LEG Immobilien SE stock (DE000LEG1110): Q1 AFFO drops 6% despite rent growth
13.05.2026 - 19:37:42 | ad-hoc-news.deLEG Immobilien SE released its first-quarter 2026 financial results on May 13, 2026, showing a 6% decline in adjusted Funds From Operations (AFFO) to 58.6 million euros despite stable rental growth. Net cold rent increased 3.3% year-over-year to 237.1 million euros, driven by higher occupancy and indexation. The company, which manages over 166,300 rental units in Germany, confirmed its full-year guidance amid ongoing investments. Finanznachrichten.de as of 05/13/2026. Deutsche Boerse as of 05/13/2026.
As of: 13.05.2026
By the editorial team – specialized in equity coverage.
At a glance
- Name: LEG Immobilien SE
- Sector/industry: Real estate / Residential rental
- Headquarters/country: Germany
- Core markets: Germany
- Key revenue drivers: Rental income from apartments
- Home exchange/listing venue: Frankfurt (MDAX)
- Trading currency: EUR
Official source
For first-hand information on LEG Immobilien SE, visit the company’s official website.
Go to the official websiteLEG Immobilien SE: core business model
LEG Immobilien SE focuses on residential real estate in Germany, owning and managing around 166,300 rental apartments primarily in North Rhine-Westphalia, Hesse and Rhineland-Palatinate. The company generates stable recurring revenue through long-term rental contracts, benefiting from Germany's tight housing market.

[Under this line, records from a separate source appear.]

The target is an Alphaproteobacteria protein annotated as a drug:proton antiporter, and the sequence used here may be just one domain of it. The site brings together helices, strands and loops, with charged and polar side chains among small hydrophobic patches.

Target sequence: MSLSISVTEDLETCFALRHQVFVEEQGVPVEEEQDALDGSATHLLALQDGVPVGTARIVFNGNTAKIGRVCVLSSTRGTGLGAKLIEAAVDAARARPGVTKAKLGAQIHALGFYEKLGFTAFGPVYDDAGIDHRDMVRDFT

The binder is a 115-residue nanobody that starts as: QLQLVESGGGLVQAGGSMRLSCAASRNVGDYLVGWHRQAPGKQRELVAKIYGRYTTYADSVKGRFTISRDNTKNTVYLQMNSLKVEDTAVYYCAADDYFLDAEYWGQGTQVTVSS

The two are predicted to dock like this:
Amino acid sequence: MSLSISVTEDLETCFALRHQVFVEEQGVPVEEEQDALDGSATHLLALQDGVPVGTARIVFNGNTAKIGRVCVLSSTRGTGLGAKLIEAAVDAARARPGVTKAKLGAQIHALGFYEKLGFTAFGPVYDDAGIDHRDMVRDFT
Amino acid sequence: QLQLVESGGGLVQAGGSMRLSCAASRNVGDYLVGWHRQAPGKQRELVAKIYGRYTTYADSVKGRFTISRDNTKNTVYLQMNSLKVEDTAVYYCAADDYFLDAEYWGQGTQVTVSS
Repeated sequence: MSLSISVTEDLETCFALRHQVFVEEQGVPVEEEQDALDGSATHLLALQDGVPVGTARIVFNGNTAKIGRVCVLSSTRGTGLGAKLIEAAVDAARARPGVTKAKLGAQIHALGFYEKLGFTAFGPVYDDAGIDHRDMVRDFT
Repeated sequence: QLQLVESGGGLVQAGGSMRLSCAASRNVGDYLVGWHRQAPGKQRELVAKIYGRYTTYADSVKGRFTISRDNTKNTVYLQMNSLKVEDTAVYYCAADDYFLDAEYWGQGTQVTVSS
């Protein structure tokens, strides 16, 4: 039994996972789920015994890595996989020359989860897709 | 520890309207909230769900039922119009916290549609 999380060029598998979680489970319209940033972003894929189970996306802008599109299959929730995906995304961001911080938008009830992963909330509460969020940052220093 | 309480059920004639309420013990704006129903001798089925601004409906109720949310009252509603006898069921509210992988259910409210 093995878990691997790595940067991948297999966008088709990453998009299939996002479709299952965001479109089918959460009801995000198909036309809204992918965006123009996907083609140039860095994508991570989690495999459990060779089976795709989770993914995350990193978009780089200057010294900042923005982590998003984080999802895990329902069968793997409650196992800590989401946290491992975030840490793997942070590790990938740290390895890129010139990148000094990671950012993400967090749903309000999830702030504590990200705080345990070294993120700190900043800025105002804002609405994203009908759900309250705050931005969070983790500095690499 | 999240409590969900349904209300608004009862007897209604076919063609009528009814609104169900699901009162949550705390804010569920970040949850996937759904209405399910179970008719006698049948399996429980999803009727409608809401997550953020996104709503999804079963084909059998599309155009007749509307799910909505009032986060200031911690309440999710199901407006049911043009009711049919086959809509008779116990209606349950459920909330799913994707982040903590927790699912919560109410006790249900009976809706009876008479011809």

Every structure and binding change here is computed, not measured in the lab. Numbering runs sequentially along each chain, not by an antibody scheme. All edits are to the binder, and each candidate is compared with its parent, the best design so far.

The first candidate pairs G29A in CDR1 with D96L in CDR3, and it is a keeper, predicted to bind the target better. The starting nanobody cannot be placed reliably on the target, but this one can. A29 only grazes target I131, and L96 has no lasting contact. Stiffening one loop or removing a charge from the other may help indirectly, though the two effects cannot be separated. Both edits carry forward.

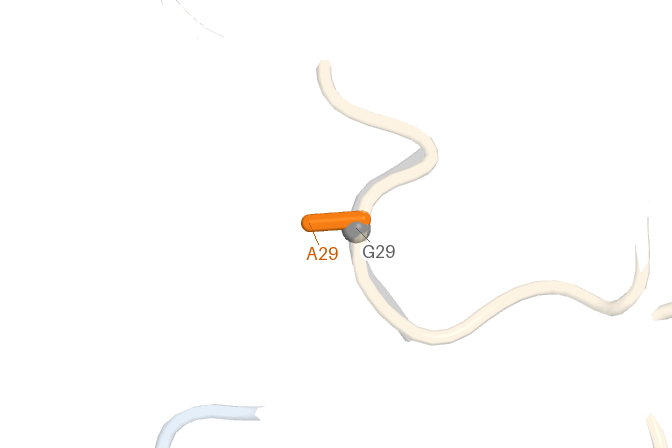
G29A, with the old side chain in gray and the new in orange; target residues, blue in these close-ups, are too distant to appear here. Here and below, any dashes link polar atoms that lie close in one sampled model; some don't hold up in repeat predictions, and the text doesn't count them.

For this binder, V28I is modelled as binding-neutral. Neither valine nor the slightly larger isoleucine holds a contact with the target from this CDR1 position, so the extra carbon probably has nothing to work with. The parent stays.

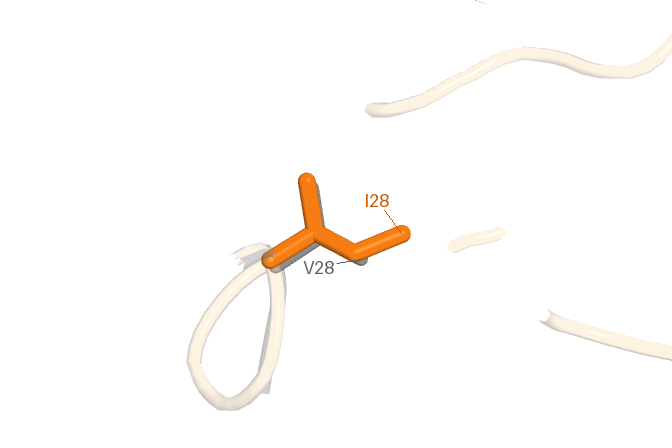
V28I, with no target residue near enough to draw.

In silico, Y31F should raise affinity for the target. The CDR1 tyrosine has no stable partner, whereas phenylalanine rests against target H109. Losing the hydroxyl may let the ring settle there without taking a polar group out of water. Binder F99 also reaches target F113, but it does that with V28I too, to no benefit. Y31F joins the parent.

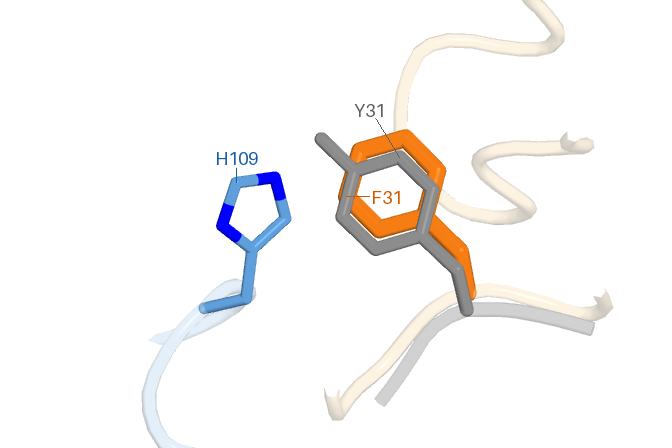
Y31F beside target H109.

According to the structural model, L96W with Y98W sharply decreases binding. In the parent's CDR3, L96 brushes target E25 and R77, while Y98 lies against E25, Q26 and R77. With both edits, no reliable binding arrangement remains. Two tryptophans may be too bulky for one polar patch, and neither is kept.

Its strategy emphasizes modernization investments to boost rents and occupancy. Marketscreener as of 05/13/2026.
Main revenue and product drivers for LEG Immobilien SE
Rental income forms the core of LEG Immobilien SE's revenue, with net cold rent reaching 237.1 million euros in Q1 2026, up 3.3% from the prior year. Like-for-like rent growth remained stable at around 3%, supported by annual indexations and new leases. Modernization programs on older properties drive additional upside, though they increase short-term costs. The portfolio's high occupancy rate above 97% underscores demand resilience.
Industry trends and competitive position
Germany's residential real estate sector faces supply shortages and rising construction costs, favoring established owners like LEG Immobilien SE. The company holds a strong position in attractive urban and suburban locations, with low vacancy risks. Regulatory rent controls pose challenges, but index-linked increases provide inflation protection. Peers in the MDAX real estate index show similar dynamics.
Why LEG Immobilien SE matters for US investors
LEG Immobilien SE offers US investors exposure to Europe's largest economy through its MDAX listing, accessible via ADRs or international brokers. Germany's housing shortage mirrors US trends in select markets, making it a proxy for stable income real estate amid interest rate shifts. The stock's 39% upside to average analyst targets of 81.36 euros adds appeal for yield-focused portfolios.
Read more
Additional news and developments on the stock can be explored via the linked overview pages.
Conclusion
LEG Immobilien SE delivered a solid Q1 2026 start with rent growth offsetting investment costs, while reaffirming its annual targets. The company's focus on portfolio modernization positions it well in a supply-constrained market. Investors will watch housing policy changes and rate developments for further impact. Trading around 58 euros recently, the stock reflects balanced fundamentals.
Disclaimer: This article does not constitute investment advice. Stocks are volatile financial instruments.